The Planning Authority on Thursday shot down a proposed development of a residential complex atop a large Qormi warehouse comprising 142 rooms for shared living by people who travel to Malta for work.

Proposed by the Vella Falzon Group - a firm involved in the bathroom, flooring, furniture, and building industry - the development would have provided rooms where expats could live at affordable prices, the PA board was told.

However, the board was not convinced, particularly due to concerns that this proposed residential complex would not have provided decent living quarters for people travelling to Malta for work.

The “assisted living residential accommodation” project aimed to provide “care to people in need” was proposed over a warehouse which was previously the GDL Building between Triq il-Furnar and Triq tal-Bajjada in Qormi.

The outline application, which was immediately thrown out at the concept stage, would have included a reception and offices on the ground floor, a canteen, a games room, office space and a computer room at the first-floor level and 142 rooms from the second to the fourth level with laundry facilities.

The size, with a total area of close to 3,200 square metres, would have seen each room built at an average area of just under 37 square metres.

The PA’s Development Management Directorate noted that the site chosen for such a proposal was incompatible with planning policies. The area is characterised by different types of development, is dominated by commercial uses and is located at the edge of a mixed-use area. The site itself is covered by an approved permit for a warehouse.
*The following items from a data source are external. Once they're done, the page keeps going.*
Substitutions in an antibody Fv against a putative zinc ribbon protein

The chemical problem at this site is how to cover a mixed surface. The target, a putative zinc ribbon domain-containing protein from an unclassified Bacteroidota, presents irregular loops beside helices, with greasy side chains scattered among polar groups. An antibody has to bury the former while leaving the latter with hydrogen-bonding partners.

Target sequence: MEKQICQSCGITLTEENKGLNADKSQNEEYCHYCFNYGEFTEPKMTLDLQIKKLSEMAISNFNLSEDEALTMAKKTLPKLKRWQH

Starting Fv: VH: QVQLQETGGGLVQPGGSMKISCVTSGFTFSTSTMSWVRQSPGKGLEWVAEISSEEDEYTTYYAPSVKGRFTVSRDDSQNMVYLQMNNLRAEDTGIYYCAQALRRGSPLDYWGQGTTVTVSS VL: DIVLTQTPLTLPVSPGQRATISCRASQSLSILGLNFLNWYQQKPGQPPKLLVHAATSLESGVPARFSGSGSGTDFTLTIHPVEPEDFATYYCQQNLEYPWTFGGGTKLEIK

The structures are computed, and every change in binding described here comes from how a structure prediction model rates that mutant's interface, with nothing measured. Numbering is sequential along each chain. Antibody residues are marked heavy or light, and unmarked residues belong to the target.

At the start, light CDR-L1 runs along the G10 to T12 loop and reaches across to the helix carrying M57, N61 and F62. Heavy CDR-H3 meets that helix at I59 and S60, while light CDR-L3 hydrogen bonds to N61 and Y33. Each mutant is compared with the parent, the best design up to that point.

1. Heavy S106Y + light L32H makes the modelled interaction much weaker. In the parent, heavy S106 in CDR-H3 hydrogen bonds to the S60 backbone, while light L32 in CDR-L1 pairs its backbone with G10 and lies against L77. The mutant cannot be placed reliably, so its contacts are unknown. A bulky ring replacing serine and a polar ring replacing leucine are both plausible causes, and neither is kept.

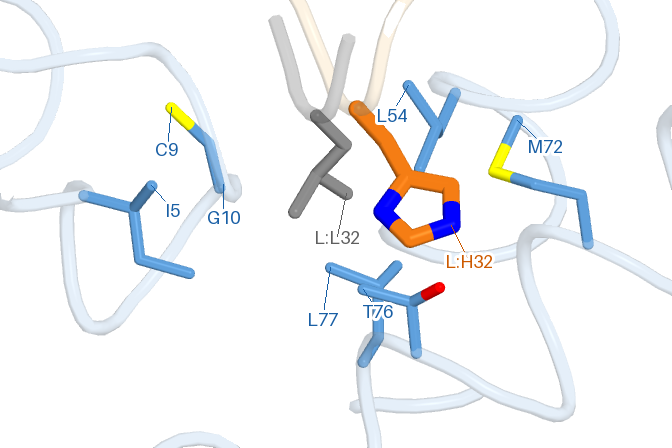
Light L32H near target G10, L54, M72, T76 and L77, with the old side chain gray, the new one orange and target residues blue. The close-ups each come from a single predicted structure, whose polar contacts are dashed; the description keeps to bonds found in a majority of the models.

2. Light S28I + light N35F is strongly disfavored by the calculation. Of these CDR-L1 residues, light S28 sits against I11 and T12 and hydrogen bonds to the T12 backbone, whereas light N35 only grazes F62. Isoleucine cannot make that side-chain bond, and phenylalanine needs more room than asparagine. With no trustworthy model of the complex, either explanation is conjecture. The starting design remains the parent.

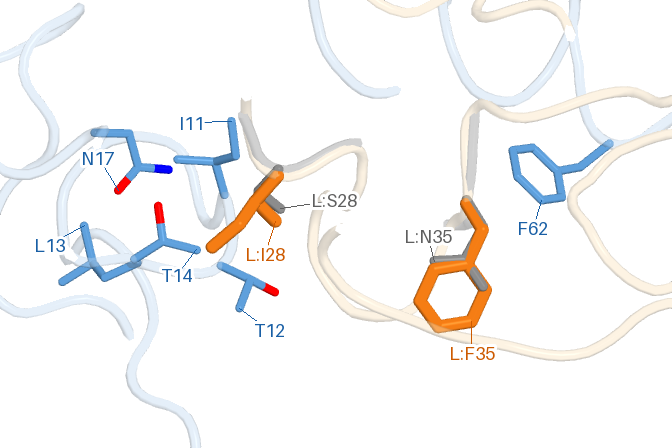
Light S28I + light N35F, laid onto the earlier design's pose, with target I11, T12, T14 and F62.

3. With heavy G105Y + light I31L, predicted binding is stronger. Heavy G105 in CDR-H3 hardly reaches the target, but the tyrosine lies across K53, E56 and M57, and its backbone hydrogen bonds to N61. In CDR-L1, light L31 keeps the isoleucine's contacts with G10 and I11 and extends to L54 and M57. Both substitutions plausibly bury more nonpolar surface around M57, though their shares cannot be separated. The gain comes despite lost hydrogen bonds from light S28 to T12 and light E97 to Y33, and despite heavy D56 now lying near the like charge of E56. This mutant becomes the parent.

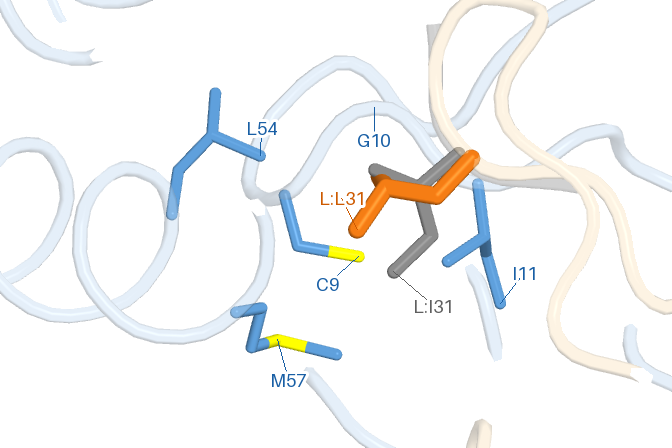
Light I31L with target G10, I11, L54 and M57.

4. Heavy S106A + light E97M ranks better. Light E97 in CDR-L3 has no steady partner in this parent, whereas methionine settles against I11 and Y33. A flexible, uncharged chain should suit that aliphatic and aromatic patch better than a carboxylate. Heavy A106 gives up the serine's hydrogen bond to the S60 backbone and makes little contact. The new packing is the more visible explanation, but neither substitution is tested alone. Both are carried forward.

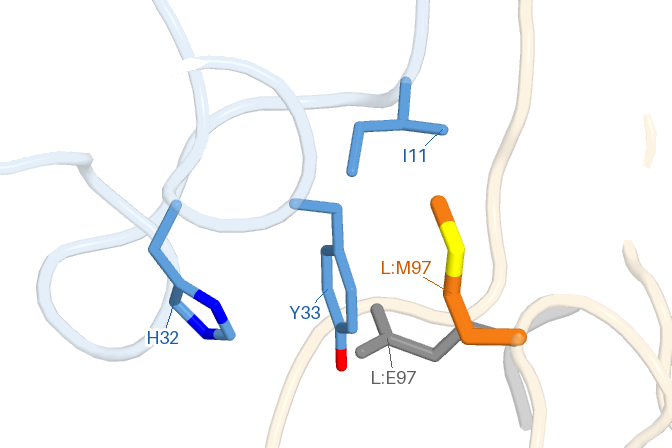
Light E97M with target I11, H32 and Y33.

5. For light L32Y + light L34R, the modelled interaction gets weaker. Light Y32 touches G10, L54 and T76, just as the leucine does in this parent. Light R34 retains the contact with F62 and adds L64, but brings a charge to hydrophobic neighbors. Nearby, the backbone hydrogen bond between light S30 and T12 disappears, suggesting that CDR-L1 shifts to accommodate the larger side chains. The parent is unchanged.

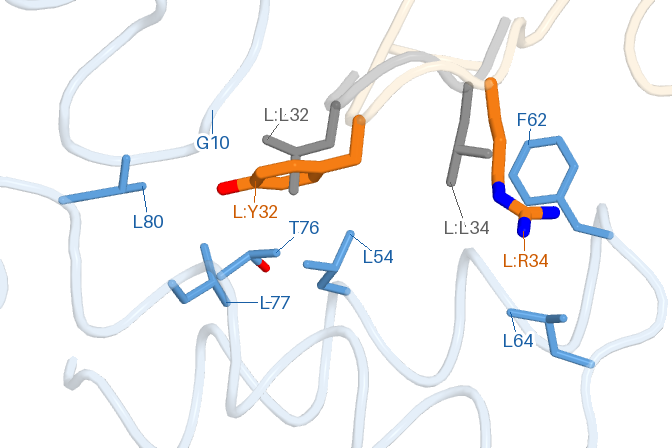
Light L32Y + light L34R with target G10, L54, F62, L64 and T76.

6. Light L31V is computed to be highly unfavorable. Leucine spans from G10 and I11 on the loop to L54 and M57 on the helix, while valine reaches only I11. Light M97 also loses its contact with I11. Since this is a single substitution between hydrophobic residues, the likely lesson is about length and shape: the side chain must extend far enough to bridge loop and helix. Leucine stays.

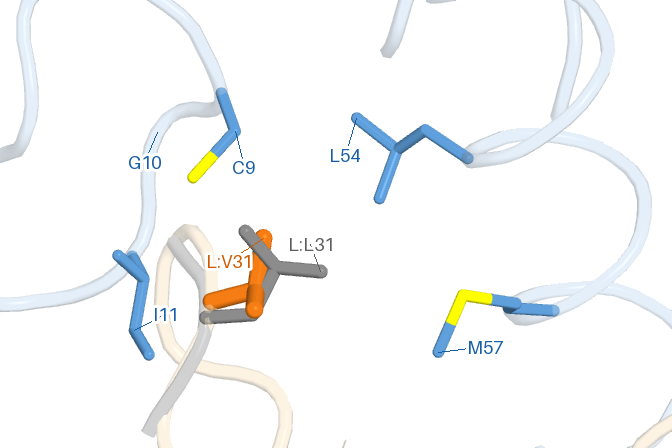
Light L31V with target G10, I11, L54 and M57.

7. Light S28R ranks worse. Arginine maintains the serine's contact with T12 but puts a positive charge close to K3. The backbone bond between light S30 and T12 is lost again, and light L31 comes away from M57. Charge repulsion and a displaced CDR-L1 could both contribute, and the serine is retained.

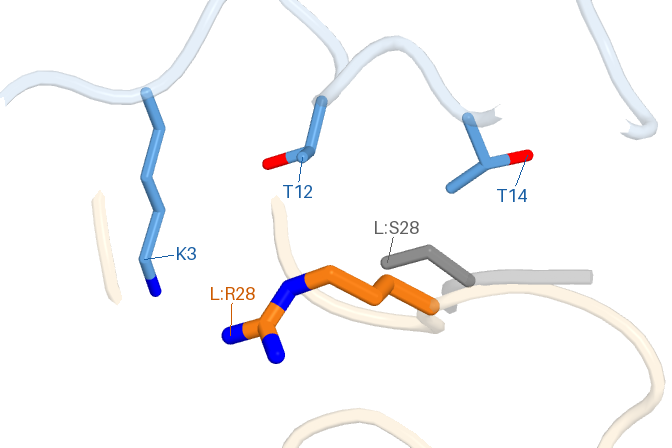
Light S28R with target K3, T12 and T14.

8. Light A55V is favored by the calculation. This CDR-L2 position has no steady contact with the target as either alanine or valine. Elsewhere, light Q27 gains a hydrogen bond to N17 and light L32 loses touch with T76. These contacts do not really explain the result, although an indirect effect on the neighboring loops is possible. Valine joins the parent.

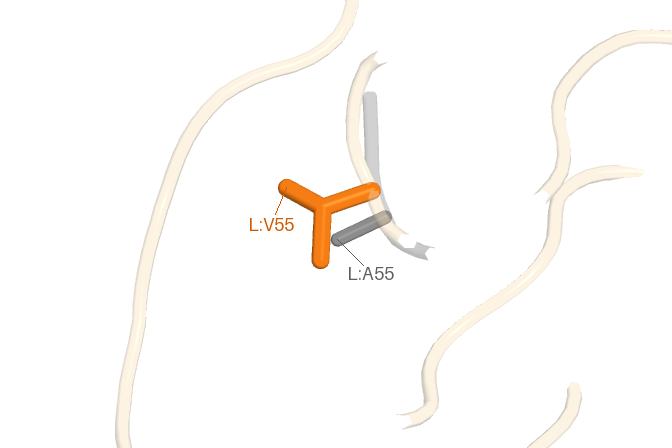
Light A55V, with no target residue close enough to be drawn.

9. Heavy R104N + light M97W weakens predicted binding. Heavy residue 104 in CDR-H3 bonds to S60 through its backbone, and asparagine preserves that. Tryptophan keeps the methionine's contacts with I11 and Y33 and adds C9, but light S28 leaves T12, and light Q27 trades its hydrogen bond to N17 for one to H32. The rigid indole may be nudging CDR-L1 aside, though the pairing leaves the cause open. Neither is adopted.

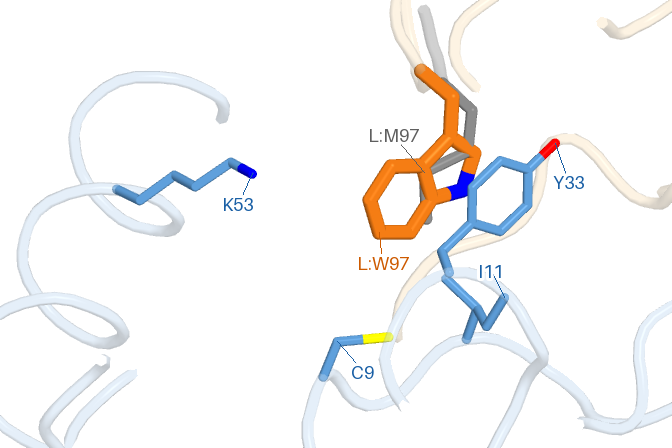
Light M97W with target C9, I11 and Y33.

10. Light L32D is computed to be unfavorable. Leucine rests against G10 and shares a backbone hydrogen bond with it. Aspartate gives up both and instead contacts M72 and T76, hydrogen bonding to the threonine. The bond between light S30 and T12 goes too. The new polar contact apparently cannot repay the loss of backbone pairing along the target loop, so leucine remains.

“The proposed facility is considered incompatible with the existing [industrial] use and cannot be considered acceptable in terms of amenity for the proposed use,” the case officer concluded in the report which recommended a refusal.
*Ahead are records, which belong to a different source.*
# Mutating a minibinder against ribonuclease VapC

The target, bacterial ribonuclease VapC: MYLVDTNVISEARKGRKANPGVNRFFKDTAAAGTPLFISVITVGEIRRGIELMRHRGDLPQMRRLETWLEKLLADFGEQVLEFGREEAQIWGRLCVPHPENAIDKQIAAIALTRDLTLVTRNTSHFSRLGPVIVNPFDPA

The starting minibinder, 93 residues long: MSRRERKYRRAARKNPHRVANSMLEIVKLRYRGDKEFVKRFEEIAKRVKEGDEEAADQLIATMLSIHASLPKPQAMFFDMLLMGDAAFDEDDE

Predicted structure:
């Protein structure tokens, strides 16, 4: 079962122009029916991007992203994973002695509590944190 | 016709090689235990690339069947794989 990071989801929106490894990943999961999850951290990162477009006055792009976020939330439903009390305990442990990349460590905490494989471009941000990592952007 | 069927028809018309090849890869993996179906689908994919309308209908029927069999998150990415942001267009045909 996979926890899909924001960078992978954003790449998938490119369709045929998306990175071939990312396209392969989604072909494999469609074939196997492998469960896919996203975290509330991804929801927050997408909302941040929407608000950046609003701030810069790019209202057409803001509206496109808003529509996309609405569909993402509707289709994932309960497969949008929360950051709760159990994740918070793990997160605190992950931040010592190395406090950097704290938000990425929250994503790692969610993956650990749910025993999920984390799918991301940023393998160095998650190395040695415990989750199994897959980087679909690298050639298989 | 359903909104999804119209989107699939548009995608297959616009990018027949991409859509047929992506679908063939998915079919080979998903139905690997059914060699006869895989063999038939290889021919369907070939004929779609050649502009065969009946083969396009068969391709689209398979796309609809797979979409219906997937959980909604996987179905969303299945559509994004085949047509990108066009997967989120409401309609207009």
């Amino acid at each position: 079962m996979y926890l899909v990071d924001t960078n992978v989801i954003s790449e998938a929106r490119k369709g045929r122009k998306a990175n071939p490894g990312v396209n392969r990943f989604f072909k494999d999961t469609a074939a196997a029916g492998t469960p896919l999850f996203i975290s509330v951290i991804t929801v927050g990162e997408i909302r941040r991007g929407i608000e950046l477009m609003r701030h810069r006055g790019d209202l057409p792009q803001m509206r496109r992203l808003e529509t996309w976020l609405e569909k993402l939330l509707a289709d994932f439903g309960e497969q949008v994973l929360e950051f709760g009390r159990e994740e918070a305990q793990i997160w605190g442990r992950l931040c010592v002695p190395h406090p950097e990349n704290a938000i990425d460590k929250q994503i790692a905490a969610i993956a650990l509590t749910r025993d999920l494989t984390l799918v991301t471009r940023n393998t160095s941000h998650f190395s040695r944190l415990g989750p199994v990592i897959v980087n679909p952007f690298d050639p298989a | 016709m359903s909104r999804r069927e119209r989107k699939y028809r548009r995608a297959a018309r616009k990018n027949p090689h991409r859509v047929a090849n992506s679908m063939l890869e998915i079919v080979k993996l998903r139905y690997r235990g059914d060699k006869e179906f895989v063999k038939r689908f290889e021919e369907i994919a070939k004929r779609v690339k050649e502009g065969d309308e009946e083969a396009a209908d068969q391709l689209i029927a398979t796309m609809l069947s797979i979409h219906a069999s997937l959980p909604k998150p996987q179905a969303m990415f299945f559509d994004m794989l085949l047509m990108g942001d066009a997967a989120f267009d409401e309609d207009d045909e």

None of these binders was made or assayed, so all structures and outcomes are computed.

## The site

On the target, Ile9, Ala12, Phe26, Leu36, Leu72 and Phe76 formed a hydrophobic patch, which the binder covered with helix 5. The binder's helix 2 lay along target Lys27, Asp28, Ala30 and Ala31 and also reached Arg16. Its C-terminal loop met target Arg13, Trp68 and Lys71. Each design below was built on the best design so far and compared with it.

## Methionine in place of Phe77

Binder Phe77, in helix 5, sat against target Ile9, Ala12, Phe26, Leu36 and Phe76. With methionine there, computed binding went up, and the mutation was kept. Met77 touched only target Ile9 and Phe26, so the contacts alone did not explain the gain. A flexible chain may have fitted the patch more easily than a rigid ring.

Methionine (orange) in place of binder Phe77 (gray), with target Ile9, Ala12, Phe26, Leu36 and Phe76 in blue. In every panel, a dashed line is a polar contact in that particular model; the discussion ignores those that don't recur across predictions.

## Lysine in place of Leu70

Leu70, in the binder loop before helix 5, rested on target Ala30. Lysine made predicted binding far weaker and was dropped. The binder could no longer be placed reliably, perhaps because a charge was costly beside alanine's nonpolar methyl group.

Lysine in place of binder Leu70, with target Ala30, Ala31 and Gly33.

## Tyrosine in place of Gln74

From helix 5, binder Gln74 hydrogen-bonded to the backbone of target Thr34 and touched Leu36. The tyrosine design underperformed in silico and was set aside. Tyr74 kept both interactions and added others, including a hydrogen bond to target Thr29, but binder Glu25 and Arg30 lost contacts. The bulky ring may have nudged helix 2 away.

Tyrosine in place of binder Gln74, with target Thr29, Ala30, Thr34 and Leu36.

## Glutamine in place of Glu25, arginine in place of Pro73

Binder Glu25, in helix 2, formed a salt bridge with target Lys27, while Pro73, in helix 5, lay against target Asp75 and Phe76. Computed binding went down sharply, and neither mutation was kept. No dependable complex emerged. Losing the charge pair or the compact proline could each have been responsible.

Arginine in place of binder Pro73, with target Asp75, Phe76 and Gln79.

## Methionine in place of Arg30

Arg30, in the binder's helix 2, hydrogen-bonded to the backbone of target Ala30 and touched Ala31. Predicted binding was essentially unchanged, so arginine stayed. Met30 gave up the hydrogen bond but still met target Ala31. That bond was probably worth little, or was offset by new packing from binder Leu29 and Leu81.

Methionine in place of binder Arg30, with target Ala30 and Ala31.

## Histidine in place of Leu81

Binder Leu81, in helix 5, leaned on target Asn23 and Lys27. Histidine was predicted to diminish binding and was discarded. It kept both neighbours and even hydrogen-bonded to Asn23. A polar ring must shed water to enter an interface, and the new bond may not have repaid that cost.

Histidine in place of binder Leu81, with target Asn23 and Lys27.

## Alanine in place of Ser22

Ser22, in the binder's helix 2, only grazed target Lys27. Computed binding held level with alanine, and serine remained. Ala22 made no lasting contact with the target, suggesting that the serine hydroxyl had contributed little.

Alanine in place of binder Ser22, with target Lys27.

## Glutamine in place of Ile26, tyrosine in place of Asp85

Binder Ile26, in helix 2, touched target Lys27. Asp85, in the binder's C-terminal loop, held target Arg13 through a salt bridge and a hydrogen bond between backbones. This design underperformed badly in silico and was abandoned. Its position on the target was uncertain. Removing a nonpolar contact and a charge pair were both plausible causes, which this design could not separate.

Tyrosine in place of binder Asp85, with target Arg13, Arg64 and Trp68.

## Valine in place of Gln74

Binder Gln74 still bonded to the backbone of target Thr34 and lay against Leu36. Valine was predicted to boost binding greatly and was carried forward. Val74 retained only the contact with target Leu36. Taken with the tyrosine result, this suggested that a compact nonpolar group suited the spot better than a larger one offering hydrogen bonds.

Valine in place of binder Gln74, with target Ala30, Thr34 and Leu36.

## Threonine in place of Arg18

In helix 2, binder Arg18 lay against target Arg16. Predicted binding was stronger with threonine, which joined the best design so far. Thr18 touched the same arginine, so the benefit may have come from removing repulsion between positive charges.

Furthermore, the proposal failed to provide adequate parking provision on site and did not reach the requirements of the Sanitary Engineering Office and the Commission for the Rights of Persons with Disability, it added.

An architect from firm A360 told the board the proposal included what he described as an "atrium" running through the entire depth of the property, consisting of 20 per cent of the site. He said this “flooded” the rooms with natural light and ventilation.

He said the underlying warehouse was a store and did not have industrial uses and that the project aimed to serve those who came to Malta for work and were struggling to find decent accommodation.

Applicant  Alex Vella Falzon said these people were coming to Malta for work but were not finding somewhere to live at an affordable rate.

"We are proposing a secure, guarded complex, providing food on-site, instead of allowing these workers to live in garages, stables or packed like sardines in apartments, he said.

“We will rent at an extremely low price that no one can beat on the market. I already have two local companies who want to rent out all rooms for their employees because they understand that it’s better than having 17 people crammed in a three-bedroom apartment.

"What is their alternative with a salary of €900 a month? We are providing this alternative,” he told the PA board members.

However, PA chairman Martin Camilleri expressed concern that the proposed rooms “do not seem like a decent accommodation with such small windows”.

He also said that apart from the lack of parking, the site was not the right one for the proposed development.

When he put the project to the vote, board members unanimously voted it down.